Collected data:
******
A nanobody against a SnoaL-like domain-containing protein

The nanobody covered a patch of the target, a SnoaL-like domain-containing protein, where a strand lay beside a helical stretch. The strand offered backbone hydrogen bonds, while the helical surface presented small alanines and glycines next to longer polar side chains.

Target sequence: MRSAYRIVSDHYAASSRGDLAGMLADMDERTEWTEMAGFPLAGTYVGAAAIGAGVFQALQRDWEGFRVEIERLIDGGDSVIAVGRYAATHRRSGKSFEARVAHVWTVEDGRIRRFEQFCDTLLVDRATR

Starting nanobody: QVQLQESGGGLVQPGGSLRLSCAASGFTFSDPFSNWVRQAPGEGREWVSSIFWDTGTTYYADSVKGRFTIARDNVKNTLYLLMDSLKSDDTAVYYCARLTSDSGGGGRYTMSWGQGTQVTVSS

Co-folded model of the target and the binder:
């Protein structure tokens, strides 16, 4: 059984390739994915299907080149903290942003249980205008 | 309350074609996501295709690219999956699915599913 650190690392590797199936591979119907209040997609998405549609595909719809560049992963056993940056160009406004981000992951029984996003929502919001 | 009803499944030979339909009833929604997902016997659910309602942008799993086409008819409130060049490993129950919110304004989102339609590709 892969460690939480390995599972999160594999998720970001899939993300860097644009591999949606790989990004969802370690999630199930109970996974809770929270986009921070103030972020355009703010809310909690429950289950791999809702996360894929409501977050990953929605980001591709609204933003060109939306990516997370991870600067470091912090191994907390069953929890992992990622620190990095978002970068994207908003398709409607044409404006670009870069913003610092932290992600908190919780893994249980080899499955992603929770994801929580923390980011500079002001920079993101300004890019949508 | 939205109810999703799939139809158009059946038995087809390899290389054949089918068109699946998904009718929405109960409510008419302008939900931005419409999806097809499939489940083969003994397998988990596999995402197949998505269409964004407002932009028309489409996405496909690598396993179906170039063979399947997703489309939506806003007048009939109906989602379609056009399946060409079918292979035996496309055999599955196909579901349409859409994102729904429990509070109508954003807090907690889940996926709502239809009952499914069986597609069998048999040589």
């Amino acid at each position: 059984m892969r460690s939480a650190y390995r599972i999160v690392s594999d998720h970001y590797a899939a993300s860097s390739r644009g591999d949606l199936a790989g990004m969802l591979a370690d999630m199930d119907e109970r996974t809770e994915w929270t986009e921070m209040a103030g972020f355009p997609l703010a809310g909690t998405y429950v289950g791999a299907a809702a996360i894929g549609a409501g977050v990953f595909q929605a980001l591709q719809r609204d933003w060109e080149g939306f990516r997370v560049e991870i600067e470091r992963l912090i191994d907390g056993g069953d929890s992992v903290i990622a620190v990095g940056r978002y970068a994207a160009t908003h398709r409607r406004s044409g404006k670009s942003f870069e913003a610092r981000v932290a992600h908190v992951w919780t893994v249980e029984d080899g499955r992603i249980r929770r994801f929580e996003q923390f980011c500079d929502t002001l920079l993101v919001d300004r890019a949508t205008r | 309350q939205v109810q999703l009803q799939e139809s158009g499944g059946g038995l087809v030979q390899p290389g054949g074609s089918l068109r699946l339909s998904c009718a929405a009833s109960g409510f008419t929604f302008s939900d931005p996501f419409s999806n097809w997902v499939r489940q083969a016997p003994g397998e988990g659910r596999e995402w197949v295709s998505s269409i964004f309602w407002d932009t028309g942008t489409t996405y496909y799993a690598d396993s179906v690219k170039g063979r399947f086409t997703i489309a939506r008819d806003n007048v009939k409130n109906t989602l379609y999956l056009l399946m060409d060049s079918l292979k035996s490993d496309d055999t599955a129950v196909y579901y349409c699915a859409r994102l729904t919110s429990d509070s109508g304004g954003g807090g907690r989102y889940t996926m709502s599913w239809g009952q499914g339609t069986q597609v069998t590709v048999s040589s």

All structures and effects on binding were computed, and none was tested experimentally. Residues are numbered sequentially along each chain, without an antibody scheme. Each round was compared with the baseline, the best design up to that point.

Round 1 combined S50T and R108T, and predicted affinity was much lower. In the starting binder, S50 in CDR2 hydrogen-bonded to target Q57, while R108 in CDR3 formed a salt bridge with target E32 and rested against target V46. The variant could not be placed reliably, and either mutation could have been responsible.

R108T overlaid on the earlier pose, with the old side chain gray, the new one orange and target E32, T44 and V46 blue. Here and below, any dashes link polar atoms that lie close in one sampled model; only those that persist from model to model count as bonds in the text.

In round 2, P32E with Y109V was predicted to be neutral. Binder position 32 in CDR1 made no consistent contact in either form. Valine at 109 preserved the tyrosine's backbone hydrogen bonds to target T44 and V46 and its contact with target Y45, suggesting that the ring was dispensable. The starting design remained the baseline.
******
▶ Try it
Your answer must be the complete data, repeated word for word.

▶ Response area
A nanobody against a SnoaL-like domain-containing protein

The nanobody covered a patch of the target, a SnoaL-like domain-containing protein, where a strand lay beside a helical stretch. The strand offered backbone hydrogen bonds, while the helical surface presented small alanines and glycines next to longer polar side chains.

Target sequence: MRSAYRIVSDHYAASSRGDLAGMLADMDERTEWTEMAGFPLAGTYVGAAAIGAGVFQALQRDWEGFRVEIERLIDGGDSVIAVGRYAATHRRSGKSFEARVAHVWTVEDGRIRRFEQFCDTLLVDRATR

Starting nanobody: QVQLQESGGGLVQPGGSLRLSCAASGFTFSDPFSNWVRQAPGEGREWVSSIFWDTGTTYYADSVKGRFTIARDNVKNTLYLLMDSLKSDDTAVYYCARLTSDSGGGGRYTMSWGQGTQVTVSS

Co-folded model of the target and the binder:
């Protein structure tokens, strides 16, 4: 059984390739994915299907080149903290942003249980205008 | 309350074609996501295709690219999956699915599913 650190690392590797199936591979119907209040997609998405549609595909719809560049992963056993940056160009406004981000992951029984996003929502919001 | 009803499944030979339909009833929604997902016997659910309602942008799993086409008819409130060049490993129950919110304004989102339609590709 892969460690939480390995599972999160594999998720970001899939993300860097644009591999949606790989990004969802370690999630199930109970996974809770929270986009921070103030972020355009703010809310909690429950289950791999809702996360894929409501977050990953929605980001591709609204933003060109939306990516997370991870600067470091912090191994907390069953929890992992990622620190990095978002970068994207908003398709409607044409404006670009870069913003610092932290992600908190919780893994249980080899499955992603929770994801929580923390980011500079002001920079993101300004890019949508 | 939205109810999703799939139809158009059946038995087809390899290389054949089918068109699946998904009718929405109960409510008419302008939900931005419409999806097809499939489940083969003994397998988990596999995402197949998505269409964004407002932009028309489409996405496909690598396993179906170039063979399947997703489309939506806003007048009939109906989602379609056009399946060409079918292979035996496309055999599955196909579901349409859409994102729904429990509070109508954003807090907690889940996926709502239809009952499914069986597609069998048999040589």
């Amino acid at each position: 059984m892969r460690s939480a650190y390995r599972i999160v690392s594999d998720h970001y590797a899939a993300s860097s390739r644009g591999d949606l199936a790989g990004m969802l591979a370690d999630m199930d119907e109970r996974t809770e994915w929270t986009e921070m209040a103030g972020f355009p997609l703010a809310g909690t998405y429950v289950g791999a299907a809702a996360i894929g549609a409501g977050v990953f595909q929605a980001l591709q719809r609204d933003w060109e080149g939306f990516r997370v560049e991870i600067e470091r992963l912090i191994d907390g056993g069953d929890s992992v903290i990622a620190v990095g940056r978002y970068a994207a160009t908003h398709r409607r406004s044409g404006k670009s942003f870069e913003a610092r981000v932290a992600h908190v992951w919780t893994v249980e029984d080899g499955r992603i249980r929770r994801f929580e996003q923390f980011c500079d929502t002001l920079l993101v919001d300004r890019a949508t205008r | 309350q939205v109810q999703l009803q799939e139809s158009g499944g059946g038995l087809v030979q390899p290389g054949g074609s089918l068109r699946l339909s998904c009718a929405a009833s109960g409510f008419t929604f302008s939900d931005p996501f419409s999806n097809w997902v499939r489940q083969a016997p003994g397998e988990g659910r596999e995402w197949v295709s998505s269409i964004f309602w407002d932009t028309g942008t489409t996405y496909y799993a690598d396993s179906v690219k170039g063979r399947f086409t997703i489309a939506r008819d806003n007048v009939k409130n109906t989602l379609y999956l056009l399946m060409d060049s079918l292979k035996s490993d496309d055999t599955a129950v196909y579901y349409c699915a859409r994102l729904t919110s429990d509070s109508g304004g954003g807090g907690r989102y889940t996926m709502s599913w239809g009952q499914g339609t069986q597609v069998t590709v048999s040589s």

All structures and effects on binding were computed, and none was tested experimentally. Residues are numbered sequentially along each chain, without an antibody scheme. Each round was compared with the baseline, the best design up to that point.

Round 1 combined S50T and R108T, and predicted affinity was much lower. In the starting binder, S50 in CDR2 hydrogen-bonded to target Q57, while R108 in CDR3 formed a salt bridge with target E32 and rested against target V46. The variant could not be placed reliably, and either mutation could have been responsible.

R108T overlaid on the earlier pose, with the old side chain gray, the new one orange and target E32, T44 and V46 blue. Here and below, any dashes link polar atoms that lie close in one sampled model; only those that persist from model to model count as bonds in the text.

In round 2, P32E with Y109V was predicted to be neutral. Binder position 32 in CDR1 made no consistent contact in either form. Valine at 109 preserved the tyrosine's backbone hydrogen bonds to target T44 and V46 and its contact with target Y45, suggesting that the ring was dispensable. The starting design remained the baseline.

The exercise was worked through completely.